1917 anti-airship fighter aircraft

The Blackburn Triplane was a single-engine pusher single-seater, designed specifically to attack Zeppelins. It flew in 1917, but was not successful.

==Development==
The Triplane was the third unsuccessful attempt at an anti-Zeppelin fighter that involved Blackburn. The first was Blackburn's own Twin Blackburn and the second the AD Scout, Blackburn building two of the four machines of this type to an Air Department of the Admiralty design. In 1916, the Scout's designer, Harris Booth moved to Blackburn where he created a heavily revised aircraft, the Triplane.

The layout of both Scout and Triplane was determined largely by the Admiralty requirement to carry a quick-firing, recoilless Davis gun that used 2 lb (1 kg) shells. At the time, there was no way of synchronising such a weapon with the propeller, or of mounting it elsewhere than the fuselage, so a pusher configuration was necessary, the pilot sitting in a nacelle with the gun in its nose.

In order to make the aircraft more manoeuvrable and in particular to increase its roll rate, a triplane configuration was chosen. This provided about the same total wing area as that of the biplane Scout with a lower moment of inertia about the roll axis. The Triplane had single-bay wings with heavy stagger, carrying six ailerons. The lower wing was close to the ground so two underwing skids were added below the interplane struts. The mid-line of the nacelle, with the engine at its rear, was on the centre plane, giving the pilot a slightly inferior view than from the Scout.
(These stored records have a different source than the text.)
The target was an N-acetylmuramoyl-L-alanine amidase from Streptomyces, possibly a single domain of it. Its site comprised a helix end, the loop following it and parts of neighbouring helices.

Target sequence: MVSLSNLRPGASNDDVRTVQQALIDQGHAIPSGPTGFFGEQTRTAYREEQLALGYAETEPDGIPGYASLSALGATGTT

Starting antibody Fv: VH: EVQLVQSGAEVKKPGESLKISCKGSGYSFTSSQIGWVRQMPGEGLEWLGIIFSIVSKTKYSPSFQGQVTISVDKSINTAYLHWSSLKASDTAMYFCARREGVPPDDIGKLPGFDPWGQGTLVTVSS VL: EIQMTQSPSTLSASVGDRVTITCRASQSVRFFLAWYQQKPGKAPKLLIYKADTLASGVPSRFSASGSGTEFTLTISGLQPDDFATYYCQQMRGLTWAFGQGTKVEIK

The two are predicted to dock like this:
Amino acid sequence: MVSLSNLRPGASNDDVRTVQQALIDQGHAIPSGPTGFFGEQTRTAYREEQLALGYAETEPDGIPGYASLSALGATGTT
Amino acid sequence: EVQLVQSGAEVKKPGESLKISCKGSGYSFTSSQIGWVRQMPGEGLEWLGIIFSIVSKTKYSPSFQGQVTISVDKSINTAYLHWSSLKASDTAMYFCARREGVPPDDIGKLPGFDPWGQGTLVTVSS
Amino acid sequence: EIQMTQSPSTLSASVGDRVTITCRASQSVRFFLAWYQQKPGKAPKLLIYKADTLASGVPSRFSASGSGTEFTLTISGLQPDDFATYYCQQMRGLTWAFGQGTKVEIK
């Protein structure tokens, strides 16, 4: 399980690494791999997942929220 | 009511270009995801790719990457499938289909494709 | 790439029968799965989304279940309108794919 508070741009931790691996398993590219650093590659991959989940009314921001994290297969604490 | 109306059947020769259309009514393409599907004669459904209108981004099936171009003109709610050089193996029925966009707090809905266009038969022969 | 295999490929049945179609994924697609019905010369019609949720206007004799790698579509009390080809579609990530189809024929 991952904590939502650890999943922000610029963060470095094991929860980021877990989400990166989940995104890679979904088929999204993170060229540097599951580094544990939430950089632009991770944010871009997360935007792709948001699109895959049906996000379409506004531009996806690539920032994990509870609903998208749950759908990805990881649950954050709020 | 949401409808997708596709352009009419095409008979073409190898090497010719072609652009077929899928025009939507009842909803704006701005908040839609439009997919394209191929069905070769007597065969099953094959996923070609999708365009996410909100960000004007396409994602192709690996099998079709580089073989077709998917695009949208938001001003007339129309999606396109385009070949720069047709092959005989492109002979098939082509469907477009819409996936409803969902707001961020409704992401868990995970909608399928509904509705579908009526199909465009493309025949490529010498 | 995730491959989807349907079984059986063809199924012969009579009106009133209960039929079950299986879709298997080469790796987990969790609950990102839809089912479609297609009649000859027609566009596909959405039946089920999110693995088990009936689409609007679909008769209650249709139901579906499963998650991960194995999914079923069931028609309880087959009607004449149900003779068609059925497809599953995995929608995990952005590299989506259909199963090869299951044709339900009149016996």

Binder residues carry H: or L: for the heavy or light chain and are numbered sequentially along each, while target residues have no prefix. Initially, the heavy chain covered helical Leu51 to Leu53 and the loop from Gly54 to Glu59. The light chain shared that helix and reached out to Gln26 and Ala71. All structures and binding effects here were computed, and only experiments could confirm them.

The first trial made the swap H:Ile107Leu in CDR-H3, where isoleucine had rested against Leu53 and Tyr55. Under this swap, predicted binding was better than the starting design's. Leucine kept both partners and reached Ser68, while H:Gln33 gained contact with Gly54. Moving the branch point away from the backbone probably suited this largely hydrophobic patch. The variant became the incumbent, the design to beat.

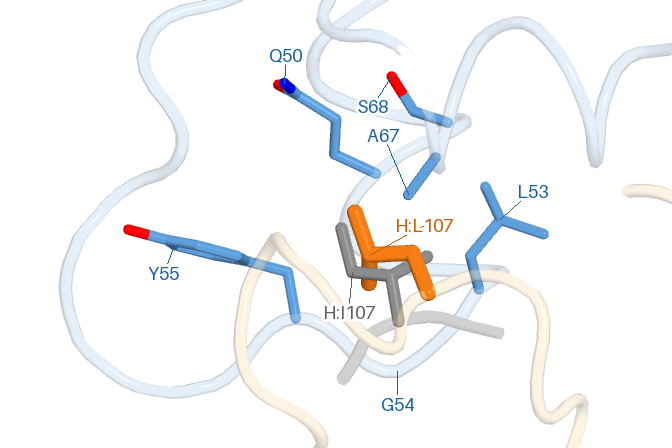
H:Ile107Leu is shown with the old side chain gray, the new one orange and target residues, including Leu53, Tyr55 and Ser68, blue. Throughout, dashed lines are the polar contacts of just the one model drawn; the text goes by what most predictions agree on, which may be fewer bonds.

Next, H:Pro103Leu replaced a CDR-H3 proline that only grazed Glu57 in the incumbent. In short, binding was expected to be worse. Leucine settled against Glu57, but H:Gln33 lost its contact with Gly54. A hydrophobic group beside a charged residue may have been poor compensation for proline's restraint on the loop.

Four parallel tail booms ran aft, two from the mid-span of the upper wing and the others from the lower wing. These four members carried the tail. The tailplane, mounted on the upper booms and bearing a full-width elevator, had a span of 18 ft 10 in (5.74 m), no less than 78% of the wingspan. A pair of fin and rudders joined the upper and lower booms, a height of about 7 ft 6 in (2.3 m). The "reversed" undercarriage of the Scout was abandoned and the mainwheels were mounted on a single axle supported by two pairs of struts to the nacelle. Though photographs show the gunport, the gun itself was probably never fitted.

The Triplane first flew with a 110 hp (80 kW) Clerget rotary engine driving a four-blade, 8 ft (2.46 m) diameter propeller, then later with a 100 hp (75 kW) Gnome with a two-blade propeller.

==Operational history==
Only one was built. It was accepted by the Admiralty on 20 February 1917, but was rapidly found wanting like the Scout before it. It was struck off charge just a month later, the only Blackburn triplane and the last of their attempts to build an anti-Zeppelin fighter.